• [PROBLEM STATEMENT]: From the records that follow, copy every line in which "SEEVARLKNLIKFMKYTIKAMKKELRKVRARVAAGLPPGSEHTPDPTEGIRMIGKAQRNLRDLQAALAAQ" appears.

■ ■ ■ ■ ■ ■ ■

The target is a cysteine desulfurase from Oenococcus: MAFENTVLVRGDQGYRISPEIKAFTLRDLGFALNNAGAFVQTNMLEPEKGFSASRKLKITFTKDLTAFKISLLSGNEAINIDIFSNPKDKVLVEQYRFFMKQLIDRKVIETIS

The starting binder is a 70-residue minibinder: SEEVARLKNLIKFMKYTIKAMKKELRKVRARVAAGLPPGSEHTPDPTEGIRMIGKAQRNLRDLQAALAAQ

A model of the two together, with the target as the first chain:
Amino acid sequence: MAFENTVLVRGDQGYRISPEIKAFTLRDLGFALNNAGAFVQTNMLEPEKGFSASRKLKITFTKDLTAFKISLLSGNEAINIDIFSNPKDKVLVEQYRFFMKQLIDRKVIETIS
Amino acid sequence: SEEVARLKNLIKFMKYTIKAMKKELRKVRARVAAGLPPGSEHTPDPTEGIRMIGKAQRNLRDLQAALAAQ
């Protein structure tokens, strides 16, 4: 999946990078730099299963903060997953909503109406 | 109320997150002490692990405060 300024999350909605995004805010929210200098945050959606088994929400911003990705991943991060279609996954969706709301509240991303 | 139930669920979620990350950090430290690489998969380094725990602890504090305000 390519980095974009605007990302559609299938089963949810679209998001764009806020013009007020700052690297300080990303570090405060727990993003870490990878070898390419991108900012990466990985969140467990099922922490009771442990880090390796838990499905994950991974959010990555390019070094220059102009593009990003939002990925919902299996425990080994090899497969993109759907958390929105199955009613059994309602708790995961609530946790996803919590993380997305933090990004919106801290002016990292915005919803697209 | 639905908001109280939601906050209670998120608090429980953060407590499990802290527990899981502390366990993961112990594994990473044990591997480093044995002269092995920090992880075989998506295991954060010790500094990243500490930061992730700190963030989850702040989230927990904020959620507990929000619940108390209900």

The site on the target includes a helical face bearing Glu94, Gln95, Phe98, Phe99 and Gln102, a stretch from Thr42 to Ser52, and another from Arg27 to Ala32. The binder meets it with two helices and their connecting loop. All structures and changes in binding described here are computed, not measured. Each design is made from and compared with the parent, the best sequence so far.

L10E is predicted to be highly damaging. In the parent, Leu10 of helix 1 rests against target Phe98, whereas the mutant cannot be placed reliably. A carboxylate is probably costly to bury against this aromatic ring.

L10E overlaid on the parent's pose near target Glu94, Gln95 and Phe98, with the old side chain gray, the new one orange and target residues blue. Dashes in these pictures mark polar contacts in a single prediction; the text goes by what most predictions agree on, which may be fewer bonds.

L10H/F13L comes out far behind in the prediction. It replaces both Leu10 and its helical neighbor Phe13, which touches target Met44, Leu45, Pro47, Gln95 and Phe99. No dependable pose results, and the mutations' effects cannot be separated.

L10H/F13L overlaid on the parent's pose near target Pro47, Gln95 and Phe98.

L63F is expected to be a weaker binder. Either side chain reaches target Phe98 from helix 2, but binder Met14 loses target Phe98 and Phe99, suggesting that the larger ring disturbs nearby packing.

■ ■ ■ ■ ■ ■ ■

• [EXPECTED ANSWER]:
The starting binder is a 70-residue minibinder: SEEVARLKNLIKFMKYTIKAMKKELRKVRARVAAGLPPGSEHTPDPTEGIRMIGKAQRNLRDLQAALAAQ
Amino acid sequence: SEEVARLKNLIKFMKYTIKAMKKELRKVRARVAAGLPPGSEHTPDPTEGIRMIGKAQRNLRDLQAALAAQ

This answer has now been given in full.